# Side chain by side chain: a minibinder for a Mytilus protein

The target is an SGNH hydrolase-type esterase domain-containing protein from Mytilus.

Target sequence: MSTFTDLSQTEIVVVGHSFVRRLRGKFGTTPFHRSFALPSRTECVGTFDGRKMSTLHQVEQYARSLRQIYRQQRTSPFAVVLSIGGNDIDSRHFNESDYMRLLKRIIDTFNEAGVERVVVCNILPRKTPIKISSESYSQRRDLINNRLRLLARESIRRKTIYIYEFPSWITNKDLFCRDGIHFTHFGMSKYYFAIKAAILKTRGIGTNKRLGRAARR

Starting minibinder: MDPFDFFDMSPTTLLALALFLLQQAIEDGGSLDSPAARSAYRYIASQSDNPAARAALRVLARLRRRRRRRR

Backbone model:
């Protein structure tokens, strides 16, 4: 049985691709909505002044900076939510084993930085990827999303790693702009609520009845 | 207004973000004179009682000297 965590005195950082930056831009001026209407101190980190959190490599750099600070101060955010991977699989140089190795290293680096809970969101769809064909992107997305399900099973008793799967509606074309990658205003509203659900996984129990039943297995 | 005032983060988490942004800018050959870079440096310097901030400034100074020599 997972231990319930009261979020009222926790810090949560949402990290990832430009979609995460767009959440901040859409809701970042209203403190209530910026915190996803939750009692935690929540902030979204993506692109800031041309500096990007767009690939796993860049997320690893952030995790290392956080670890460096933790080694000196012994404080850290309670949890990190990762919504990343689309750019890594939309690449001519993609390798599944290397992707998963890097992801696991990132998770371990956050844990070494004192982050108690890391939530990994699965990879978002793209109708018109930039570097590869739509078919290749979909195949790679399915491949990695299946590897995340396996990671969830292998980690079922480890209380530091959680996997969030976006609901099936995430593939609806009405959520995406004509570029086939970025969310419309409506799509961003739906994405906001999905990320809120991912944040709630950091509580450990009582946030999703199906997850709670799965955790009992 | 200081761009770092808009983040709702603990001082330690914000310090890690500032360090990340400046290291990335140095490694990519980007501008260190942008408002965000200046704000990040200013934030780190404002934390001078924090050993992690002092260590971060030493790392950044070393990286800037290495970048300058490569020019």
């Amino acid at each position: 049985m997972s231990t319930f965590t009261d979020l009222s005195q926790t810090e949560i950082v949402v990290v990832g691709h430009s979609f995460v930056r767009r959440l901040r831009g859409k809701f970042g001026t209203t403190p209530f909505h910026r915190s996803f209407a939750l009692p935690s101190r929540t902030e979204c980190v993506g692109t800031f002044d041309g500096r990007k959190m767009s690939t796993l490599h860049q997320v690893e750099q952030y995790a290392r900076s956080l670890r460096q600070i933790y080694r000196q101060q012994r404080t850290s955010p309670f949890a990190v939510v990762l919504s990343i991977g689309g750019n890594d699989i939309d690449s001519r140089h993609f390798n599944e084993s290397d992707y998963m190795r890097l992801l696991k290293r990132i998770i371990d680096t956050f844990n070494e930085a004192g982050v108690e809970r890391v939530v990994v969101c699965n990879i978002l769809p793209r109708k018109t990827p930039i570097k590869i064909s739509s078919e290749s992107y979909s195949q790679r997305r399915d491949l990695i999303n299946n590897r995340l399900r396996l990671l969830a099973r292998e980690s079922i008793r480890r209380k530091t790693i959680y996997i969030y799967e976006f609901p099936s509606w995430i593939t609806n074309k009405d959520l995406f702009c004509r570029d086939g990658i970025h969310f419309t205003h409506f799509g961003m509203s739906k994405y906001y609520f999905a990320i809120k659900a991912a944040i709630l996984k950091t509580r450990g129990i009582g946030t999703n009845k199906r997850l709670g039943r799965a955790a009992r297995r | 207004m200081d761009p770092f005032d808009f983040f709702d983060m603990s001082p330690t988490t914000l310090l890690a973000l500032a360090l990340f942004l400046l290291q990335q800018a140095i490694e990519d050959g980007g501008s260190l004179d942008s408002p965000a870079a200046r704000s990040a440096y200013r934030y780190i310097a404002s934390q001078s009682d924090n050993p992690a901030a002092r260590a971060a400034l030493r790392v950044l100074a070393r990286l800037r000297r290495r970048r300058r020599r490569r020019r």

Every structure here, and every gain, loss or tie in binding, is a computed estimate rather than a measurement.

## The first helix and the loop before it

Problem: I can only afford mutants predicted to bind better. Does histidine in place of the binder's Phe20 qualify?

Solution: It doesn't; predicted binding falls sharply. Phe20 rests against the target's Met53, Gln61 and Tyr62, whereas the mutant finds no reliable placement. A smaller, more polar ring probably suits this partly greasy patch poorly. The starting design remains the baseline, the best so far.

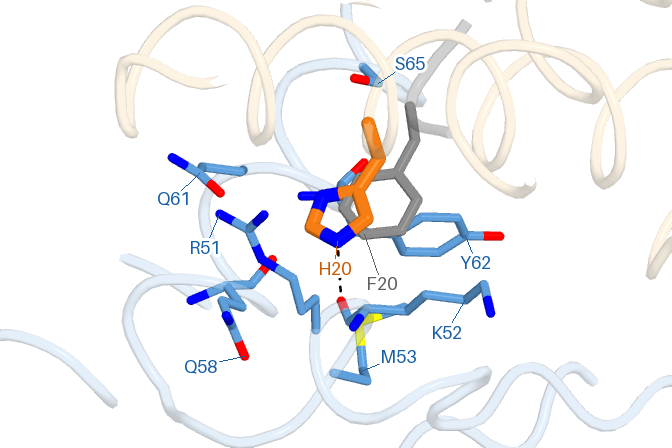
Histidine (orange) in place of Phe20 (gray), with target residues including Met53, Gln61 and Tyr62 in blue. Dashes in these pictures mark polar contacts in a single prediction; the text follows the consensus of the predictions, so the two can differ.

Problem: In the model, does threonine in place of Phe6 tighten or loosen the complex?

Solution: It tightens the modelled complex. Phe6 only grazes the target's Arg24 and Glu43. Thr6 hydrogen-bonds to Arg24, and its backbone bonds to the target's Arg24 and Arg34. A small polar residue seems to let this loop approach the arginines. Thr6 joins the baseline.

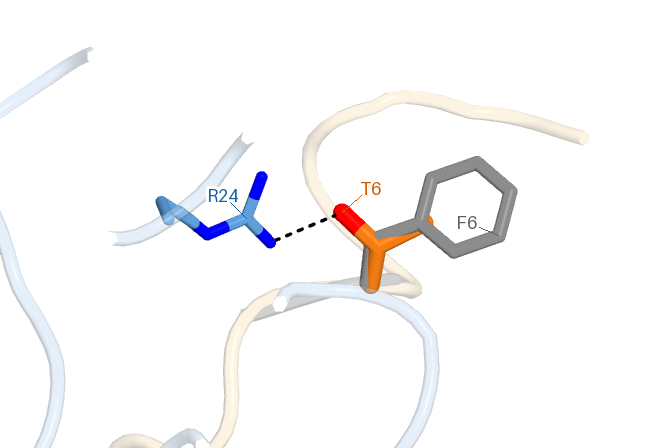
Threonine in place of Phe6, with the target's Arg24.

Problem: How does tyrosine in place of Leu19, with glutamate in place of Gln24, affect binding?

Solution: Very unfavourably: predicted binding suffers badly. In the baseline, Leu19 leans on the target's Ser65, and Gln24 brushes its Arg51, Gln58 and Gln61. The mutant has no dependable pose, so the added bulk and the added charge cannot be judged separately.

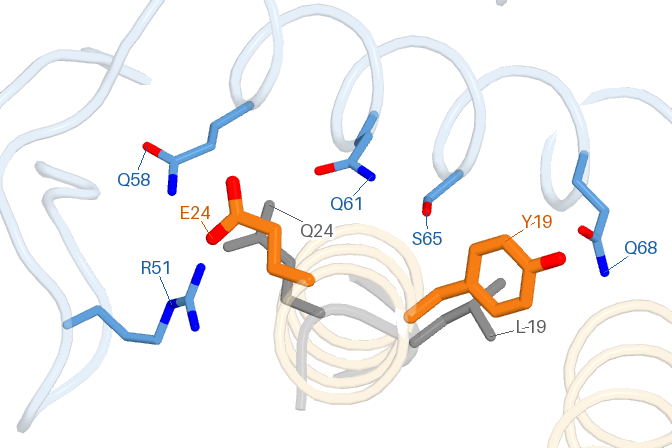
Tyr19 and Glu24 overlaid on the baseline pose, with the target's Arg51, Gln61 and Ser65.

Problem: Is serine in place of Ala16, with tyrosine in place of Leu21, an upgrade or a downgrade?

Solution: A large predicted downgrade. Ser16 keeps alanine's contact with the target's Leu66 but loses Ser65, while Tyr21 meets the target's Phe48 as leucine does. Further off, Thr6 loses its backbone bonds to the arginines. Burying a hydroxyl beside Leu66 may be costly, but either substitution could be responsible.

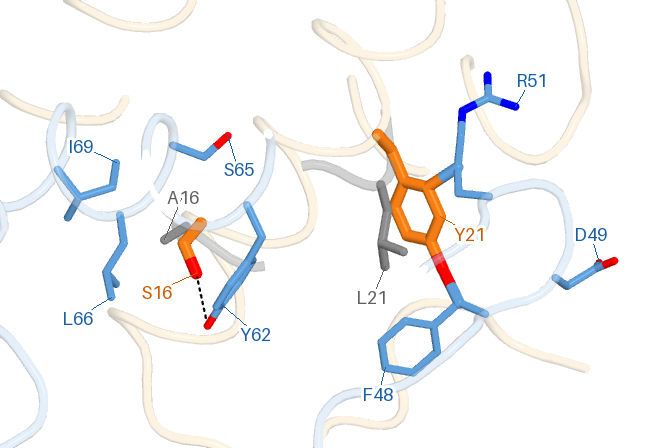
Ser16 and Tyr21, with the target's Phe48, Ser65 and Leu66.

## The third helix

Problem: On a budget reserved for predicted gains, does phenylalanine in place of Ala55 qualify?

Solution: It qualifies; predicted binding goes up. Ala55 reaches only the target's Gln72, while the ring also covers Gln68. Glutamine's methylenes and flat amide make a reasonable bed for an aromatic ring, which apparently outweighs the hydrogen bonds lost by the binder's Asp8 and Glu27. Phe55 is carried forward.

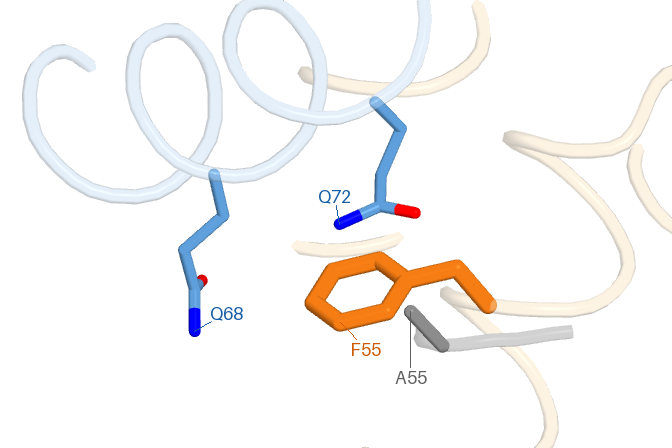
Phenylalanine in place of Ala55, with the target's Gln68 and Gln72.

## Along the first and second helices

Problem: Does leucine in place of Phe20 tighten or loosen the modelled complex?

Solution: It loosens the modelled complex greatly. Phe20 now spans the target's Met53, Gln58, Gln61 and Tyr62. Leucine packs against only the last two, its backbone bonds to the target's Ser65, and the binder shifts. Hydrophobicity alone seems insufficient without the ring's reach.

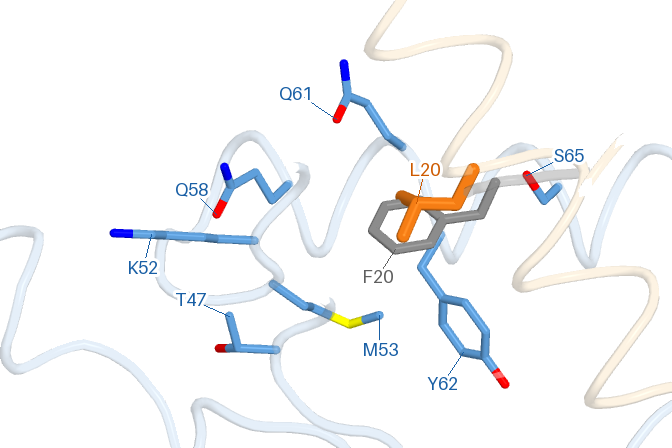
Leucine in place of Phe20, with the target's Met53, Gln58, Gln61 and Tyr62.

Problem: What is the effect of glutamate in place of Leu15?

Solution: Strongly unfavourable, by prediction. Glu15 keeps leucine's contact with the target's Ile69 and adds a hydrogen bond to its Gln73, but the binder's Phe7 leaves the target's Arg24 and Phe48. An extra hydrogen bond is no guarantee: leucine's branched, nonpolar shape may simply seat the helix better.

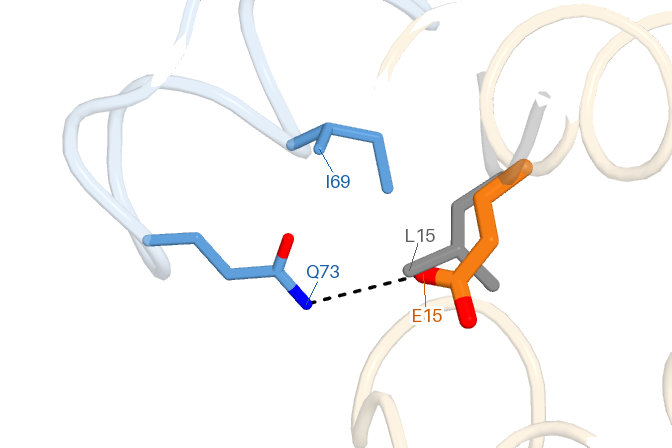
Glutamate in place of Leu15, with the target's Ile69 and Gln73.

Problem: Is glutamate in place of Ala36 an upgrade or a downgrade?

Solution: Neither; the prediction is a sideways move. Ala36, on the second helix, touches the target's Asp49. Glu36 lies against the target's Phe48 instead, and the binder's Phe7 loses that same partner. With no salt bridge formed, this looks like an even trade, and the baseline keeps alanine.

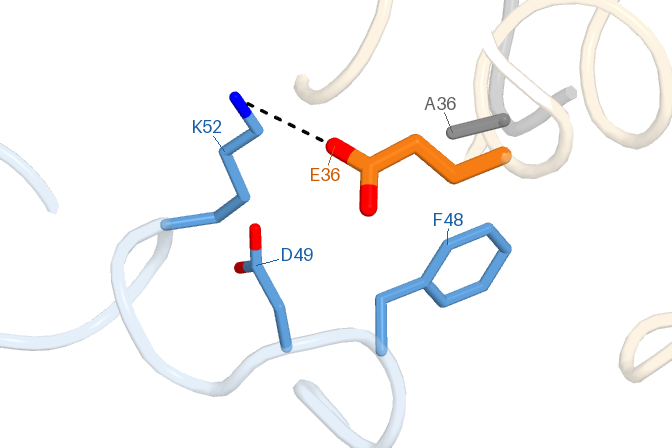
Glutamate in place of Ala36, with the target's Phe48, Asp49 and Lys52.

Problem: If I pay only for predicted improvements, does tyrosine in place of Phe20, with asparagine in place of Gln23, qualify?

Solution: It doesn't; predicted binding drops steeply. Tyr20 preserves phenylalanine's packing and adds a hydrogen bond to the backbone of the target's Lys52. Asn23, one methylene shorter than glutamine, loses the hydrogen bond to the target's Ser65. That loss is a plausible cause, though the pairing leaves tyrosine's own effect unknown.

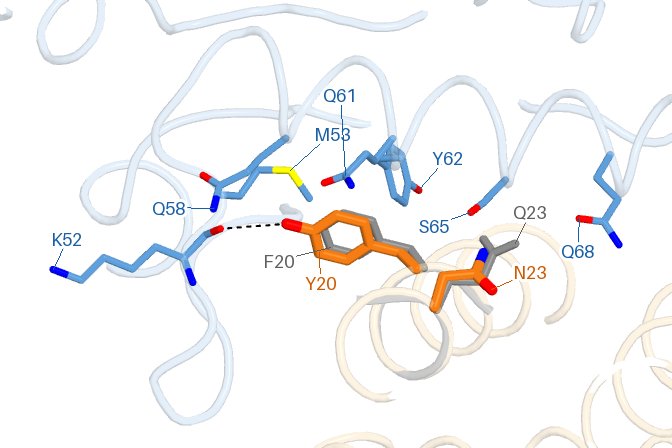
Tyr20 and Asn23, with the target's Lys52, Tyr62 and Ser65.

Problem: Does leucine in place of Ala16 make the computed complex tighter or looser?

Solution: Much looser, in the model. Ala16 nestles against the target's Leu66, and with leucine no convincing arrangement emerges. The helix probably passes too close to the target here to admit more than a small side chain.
+ + + + + + +
To do: Lines containing the word "arginines" must all be returned from the material above.

Answer box:
Solution: It tightens the modelled complex. Phe6 only grazes the target's Arg24 and Glu43. Thr6 hydrogen-bonds to Arg24, and its backbone bonds to the target's Arg24 and Arg34. A small polar residue seems to let this loop approach the arginines. Thr6 joins the baseline.
Solution: A large predicted downgrade. Ser16 keeps alanine's contact with the target's Leu66 but loses Ser65, while Tyr21 meets the target's Phe48 as leucine does. Further off, Thr6 loses its backbone bonds to the arginines. Burying a hydroxyl beside Leu66 may be costly, but either substitution could be responsible.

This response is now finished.